# Work request
Transcribe the following entries letter for letter, without the pictures.

# Dataset records
○ ○ ○ ○

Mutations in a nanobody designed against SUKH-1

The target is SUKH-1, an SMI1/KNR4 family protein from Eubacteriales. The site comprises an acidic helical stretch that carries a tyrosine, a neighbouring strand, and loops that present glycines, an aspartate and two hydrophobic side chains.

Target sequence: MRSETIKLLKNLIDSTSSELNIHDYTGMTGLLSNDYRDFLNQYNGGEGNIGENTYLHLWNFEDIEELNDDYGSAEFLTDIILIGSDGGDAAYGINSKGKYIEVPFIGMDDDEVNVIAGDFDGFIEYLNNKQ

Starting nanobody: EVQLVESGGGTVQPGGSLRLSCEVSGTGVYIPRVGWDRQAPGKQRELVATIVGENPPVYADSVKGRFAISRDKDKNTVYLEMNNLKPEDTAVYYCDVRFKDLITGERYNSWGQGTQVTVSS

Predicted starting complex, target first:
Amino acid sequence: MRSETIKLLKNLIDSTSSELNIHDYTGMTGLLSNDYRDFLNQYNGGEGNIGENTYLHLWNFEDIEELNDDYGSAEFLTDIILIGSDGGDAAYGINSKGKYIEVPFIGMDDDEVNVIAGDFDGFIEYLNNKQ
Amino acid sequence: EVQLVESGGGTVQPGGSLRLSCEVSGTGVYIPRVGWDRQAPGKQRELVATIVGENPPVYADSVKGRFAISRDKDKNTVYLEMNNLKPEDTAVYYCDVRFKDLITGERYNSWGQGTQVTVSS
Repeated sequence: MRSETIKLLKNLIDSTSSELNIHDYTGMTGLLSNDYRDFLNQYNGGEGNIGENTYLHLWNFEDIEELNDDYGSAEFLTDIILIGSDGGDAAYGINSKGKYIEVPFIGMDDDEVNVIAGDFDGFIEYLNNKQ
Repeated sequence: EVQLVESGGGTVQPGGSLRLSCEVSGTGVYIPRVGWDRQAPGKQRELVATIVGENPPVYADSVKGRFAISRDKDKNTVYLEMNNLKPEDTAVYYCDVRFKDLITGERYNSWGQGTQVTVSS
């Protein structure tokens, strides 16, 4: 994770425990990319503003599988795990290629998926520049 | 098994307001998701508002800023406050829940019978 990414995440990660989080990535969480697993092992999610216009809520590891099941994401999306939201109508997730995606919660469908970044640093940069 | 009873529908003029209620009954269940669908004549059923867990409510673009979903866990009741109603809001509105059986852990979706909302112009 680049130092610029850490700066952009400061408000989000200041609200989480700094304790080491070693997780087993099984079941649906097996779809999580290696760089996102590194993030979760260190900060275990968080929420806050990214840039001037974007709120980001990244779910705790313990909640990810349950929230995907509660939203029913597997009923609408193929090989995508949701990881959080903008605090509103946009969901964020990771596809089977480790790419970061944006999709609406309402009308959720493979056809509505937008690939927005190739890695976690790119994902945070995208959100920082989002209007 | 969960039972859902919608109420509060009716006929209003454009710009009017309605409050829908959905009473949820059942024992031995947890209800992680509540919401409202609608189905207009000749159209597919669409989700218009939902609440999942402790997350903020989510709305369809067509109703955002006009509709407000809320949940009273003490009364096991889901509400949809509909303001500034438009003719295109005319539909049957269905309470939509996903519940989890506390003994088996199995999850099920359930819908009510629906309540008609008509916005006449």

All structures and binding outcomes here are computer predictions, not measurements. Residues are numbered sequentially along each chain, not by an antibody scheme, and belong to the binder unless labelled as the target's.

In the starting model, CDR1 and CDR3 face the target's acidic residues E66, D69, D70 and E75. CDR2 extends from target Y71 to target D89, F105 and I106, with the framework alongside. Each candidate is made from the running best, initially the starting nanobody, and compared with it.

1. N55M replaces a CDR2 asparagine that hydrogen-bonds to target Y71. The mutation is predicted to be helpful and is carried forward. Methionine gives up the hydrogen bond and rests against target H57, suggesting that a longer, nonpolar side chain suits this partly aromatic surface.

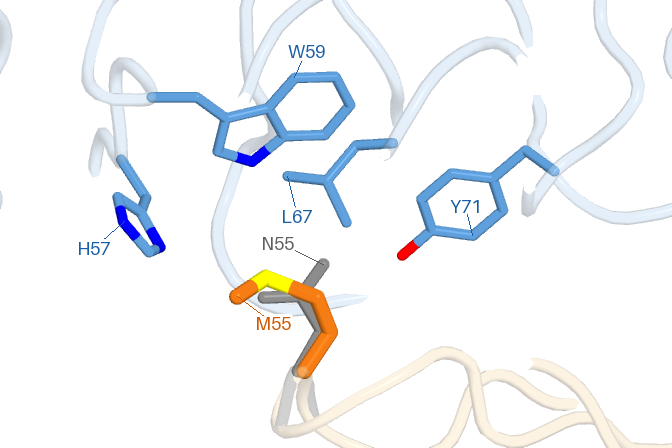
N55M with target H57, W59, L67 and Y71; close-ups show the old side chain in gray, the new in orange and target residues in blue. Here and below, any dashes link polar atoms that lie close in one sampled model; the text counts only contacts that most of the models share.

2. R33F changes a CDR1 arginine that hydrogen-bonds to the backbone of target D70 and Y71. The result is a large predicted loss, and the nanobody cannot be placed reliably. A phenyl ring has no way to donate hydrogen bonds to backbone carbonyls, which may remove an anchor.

○ ○ ○ ○

# Reply to the exercise
Mutations in a nanobody designed against SUKH-1

The target is SUKH-1, an SMI1/KNR4 family protein from Eubacteriales. The site comprises an acidic helical stretch that carries a tyrosine, a neighbouring strand, and loops that present glycines, an aspartate and two hydrophobic side chains.

Target sequence: MRSETIKLLKNLIDSTSSELNIHDYTGMTGLLSNDYRDFLNQYNGGEGNIGENTYLHLWNFEDIEELNDDYGSAEFLTDIILIGSDGGDAAYGINSKGKYIEVPFIGMDDDEVNVIAGDFDGFIEYLNNKQ

Starting nanobody: EVQLVESGGGTVQPGGSLRLSCEVSGTGVYIPRVGWDRQAPGKQRELVATIVGENPPVYADSVKGRFAISRDKDKNTVYLEMNNLKPEDTAVYYCDVRFKDLITGERYNSWGQGTQVTVSS

Predicted starting complex, target first:
Amino acid sequence: MRSETIKLLKNLIDSTSSELNIHDYTGMTGLLSNDYRDFLNQYNGGEGNIGENTYLHLWNFEDIEELNDDYGSAEFLTDIILIGSDGGDAAYGINSKGKYIEVPFIGMDDDEVNVIAGDFDGFIEYLNNKQ
Amino acid sequence: EVQLVESGGGTVQPGGSLRLSCEVSGTGVYIPRVGWDRQAPGKQRELVATIVGENPPVYADSVKGRFAISRDKDKNTVYLEMNNLKPEDTAVYYCDVRFKDLITGERYNSWGQGTQVTVSS
Repeated sequence: MRSETIKLLKNLIDSTSSELNIHDYTGMTGLLSNDYRDFLNQYNGGEGNIGENTYLHLWNFEDIEELNDDYGSAEFLTDIILIGSDGGDAAYGINSKGKYIEVPFIGMDDDEVNVIAGDFDGFIEYLNNKQ
Repeated sequence: EVQLVESGGGTVQPGGSLRLSCEVSGTGVYIPRVGWDRQAPGKQRELVATIVGENPPVYADSVKGRFAISRDKDKNTVYLEMNNLKPEDTAVYYCDVRFKDLITGERYNSWGQGTQVTVSS
């Protein structure tokens, strides 16, 4: 994770425990990319503003599988795990290629998926520049 | 098994307001998701508002800023406050829940019978 990414995440990660989080990535969480697993092992999610216009809520590891099941994401999306939201109508997730995606919660469908970044640093940069 | 009873529908003029209620009954269940669908004549059923867990409510673009979903866990009741109603809001509105059986852990979706909302112009 680049130092610029850490700066952009400061408000989000200041609200989480700094304790080491070693997780087993099984079941649906097996779809999580290696760089996102590194993030979760260190900060275990968080929420806050990214840039001037974007709120980001990244779910705790313990909640990810349950929230995907509660939203029913597997009923609408193929090989995508949701990881959080903008605090509103946009969901964020990771596809089977480790790419970061944006999709609406309402009308959720493979056809509505937008690939927005190739890695976690790119994902945070995208959100920082989002209007 | 969960039972859902919608109420509060009716006929209003454009710009009017309605409050829908959905009473949820059942024992031995947890209800992680509540919401409202609608189905207009000749159209597919669409989700218009939902609440999942402790997350903020989510709305369809067509109703955002006009509709407000809320949940009273003490009364096991889901509400949809509909303001500034438009003719295109005319539909049957269905309470939509996903519940989890506390003994088996199995999850099920359930819908009510629906309540008609008509916005006449």

All structures and binding outcomes here are computer predictions, not measurements. Residues are numbered sequentially along each chain, not by an antibody scheme, and belong to the binder unless labelled as the target's.

In the starting model, CDR1 and CDR3 face the target's acidic residues E66, D69, D70 and E75. CDR2 extends from target Y71 to target D89, F105 and I106, with the framework alongside. Each candidate is made from the running best, initially the starting nanobody, and compared with it.

1. N55M replaces a CDR2 asparagine that hydrogen-bonds to target Y71. The mutation is predicted to be helpful and is carried forward. Methionine gives up the hydrogen bond and rests against target H57, suggesting that a longer, nonpolar side chain suits this partly aromatic surface.

N55M with target H57, W59, L67 and Y71; close-ups show the old side chain in gray, the new in orange and target residues in blue. Here and below, any dashes link polar atoms that lie close in one sampled model; the text counts only contacts that most of the models share.

2. R33F changes a CDR1 arginine that hydrogen-bonds to the backbone of target D70 and Y71. The result is a large predicted loss, and the nanobody cannot be placed reliably. A phenyl ring has no way to donate hydrogen bonds to backbone carbonyls, which may remove an anchor.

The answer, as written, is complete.